原本的他不學無術,交了許多狐朋狗友,若不是她,他極有可能就這麼一直混下去。
而今天,他甚至已經做好了和他們打的頭破皿流的準備。
可沒想到,她願意站出來。
“不用,但我希望你以後解決任何事情是用智商去解決的,而不是依靠武力,當然,如果你練過的話,那随意。”
“我記住了。”
兩個小時的輔導一晃而逝。
尤欣看了一眼時間站起了身,說:“快要期末考試了,希望你能考個好名次,指不定你父親一高興就給我發點獎金。”
“我盡力。”
下了樓,尤欣一眼就見陸青庭在等着她。
“丫頭,辛苦你了。”
他站起身,從桌面上拿起了早已準備好的輔導費遞了過來。
“不用客氣。
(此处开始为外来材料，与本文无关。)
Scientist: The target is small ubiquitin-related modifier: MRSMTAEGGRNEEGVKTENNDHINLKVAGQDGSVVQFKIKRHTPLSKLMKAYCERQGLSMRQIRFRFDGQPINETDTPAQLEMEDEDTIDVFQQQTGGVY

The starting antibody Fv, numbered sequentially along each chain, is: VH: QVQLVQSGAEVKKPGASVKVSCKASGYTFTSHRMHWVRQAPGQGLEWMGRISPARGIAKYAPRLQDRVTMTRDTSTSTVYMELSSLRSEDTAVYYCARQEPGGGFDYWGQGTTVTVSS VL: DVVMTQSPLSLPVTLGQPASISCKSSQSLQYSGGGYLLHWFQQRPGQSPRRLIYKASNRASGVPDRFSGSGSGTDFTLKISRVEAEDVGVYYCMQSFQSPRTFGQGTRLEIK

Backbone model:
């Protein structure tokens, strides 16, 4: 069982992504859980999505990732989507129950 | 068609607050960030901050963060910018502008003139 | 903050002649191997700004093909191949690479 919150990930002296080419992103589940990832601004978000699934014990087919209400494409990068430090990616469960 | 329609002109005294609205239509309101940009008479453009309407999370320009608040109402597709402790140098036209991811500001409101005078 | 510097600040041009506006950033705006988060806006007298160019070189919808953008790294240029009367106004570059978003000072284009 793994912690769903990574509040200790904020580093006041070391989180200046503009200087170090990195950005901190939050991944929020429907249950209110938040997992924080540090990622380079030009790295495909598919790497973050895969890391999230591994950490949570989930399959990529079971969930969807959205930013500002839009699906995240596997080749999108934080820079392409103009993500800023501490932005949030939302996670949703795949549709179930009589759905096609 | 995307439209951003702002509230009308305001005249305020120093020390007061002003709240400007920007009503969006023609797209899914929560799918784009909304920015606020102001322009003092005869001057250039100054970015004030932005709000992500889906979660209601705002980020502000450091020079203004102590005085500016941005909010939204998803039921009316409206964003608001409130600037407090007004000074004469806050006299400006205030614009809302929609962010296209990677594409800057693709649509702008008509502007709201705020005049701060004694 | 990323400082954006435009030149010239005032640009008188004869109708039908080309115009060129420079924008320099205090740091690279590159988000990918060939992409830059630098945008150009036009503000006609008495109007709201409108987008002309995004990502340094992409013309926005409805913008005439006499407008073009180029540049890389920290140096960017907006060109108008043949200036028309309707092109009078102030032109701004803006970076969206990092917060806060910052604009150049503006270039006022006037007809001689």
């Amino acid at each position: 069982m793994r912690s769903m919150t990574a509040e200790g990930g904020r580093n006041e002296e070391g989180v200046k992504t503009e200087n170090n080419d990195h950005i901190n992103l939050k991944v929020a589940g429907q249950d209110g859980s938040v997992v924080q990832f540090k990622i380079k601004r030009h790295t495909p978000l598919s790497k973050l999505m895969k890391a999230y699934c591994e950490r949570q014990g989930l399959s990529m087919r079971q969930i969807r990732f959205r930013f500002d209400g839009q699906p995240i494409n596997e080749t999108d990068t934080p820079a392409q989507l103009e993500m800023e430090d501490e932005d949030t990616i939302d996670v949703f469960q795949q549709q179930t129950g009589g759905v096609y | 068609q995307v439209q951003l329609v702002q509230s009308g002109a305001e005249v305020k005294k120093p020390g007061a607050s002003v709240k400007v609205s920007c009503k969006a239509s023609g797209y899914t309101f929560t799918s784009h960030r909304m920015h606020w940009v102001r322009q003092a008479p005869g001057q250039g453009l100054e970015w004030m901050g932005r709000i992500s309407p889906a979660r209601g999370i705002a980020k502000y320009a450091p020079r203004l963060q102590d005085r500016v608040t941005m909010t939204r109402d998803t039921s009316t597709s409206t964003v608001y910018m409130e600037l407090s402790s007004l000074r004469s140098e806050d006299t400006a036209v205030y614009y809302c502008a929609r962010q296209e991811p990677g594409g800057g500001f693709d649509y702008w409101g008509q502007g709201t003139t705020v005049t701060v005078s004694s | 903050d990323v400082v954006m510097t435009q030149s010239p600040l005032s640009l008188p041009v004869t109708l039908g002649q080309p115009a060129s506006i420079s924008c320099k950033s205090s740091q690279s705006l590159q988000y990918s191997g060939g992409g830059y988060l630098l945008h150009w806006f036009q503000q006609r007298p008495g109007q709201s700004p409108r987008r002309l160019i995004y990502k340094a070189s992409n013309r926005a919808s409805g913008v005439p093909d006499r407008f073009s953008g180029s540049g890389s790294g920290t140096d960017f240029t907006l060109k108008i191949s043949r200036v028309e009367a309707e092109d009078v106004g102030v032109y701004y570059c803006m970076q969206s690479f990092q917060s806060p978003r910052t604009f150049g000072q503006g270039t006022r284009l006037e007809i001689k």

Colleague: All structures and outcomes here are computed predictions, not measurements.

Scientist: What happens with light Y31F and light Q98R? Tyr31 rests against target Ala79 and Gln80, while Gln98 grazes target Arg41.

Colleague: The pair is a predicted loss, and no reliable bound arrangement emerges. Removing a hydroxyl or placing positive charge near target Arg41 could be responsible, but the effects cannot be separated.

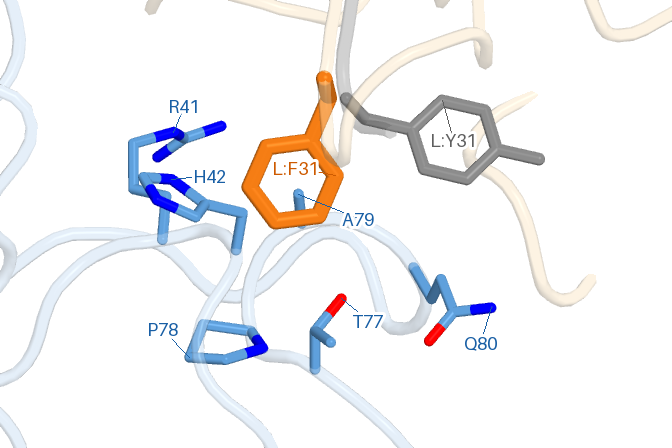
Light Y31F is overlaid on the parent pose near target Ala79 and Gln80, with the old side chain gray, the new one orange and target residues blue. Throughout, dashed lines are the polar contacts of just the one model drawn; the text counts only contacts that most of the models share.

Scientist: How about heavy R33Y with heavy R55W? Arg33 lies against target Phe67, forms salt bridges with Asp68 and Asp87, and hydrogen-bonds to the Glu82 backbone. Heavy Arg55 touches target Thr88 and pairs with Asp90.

”她接過錢,又打了兩聲招呼,這才離開。
剛從大門裡走出來,尤欣頓時瞧見了一道在路邊侯着的車。
她小跑了過去,快速的上了車。
“教官。”她輕喚了一聲。
封厲看了一眼她的小臉,驅車将她送回了學校。
到了樓下,尤欣偷瞄了一眼他的表情,說:“我先上去了,你回去吧。”
“小丫頭。”封厲忽然喊了喊她,臉上的神色讓人有些看不透。
見他這神色,尤欣也将心一提,“我在。”
“我明天一早回帝都,你記得好好學習,有時間我會來看你。”
他的語調很柔和,那雙幽深的眸子望着她,有些東西,根本不用說出來。
尤欣望着他的臉,說道:“我會的,你工作要小心,身體最要緊。”
看着他眼裡克制着的許多情緒,她稍稍點了點頭,然後下了車。
有些事情,不用明說。
翌日一早,尤欣剛買了早餐到教室裡,就收到了一條來自封厲的短信。
短信内容很簡單,就一句:“我到機場了。”
“一路順風。”
這四個字,是她的回複。
放下手機時,學校的廣播也發出了通知,讓全校所有同學帶着凳子到教學樓下的場地裡集合。
尤欣快速的解決了早餐,然後跟着鐘雪幾人一起下了樓。
今天是學校的例行大會。
尤欣剛找了個位置位置坐下,旁邊一個女生就一臉嫌的看着她,滿是嫌棄的道:“離我遠點,看見你就覺得惡心。”
對于這突如其來的話,尤欣一愣。
她看了看旁邊說話的這個同學,好像是叫彭玉玉,前兩天同學聚餐的時候去了,不過沒什麼來往。
“你要是覺得惡心,麻煩自己坐到其他地方去。”
尤欣淡淡的道,不想理會。
聽到這話,彭玉玉直接橫了她一眼,鄙夷道:“我先來的,要走也是你走,跟你這種人坐在一起,我的臉都不知道往哪兒放。”
“那就别要了。”她說。
“就你嘴巴厲害,難怪還能被帶到局子裡去,我就好奇了,你這種人怎麼沒在裡面裡面待幾天。”
彭玉玉冷嘲熱諷到。
這件事情全班同學都是心知肚明,雖然明面上沒什麼人說,但在吵架的時候拿出來念上幾句,頓覺神清氣爽。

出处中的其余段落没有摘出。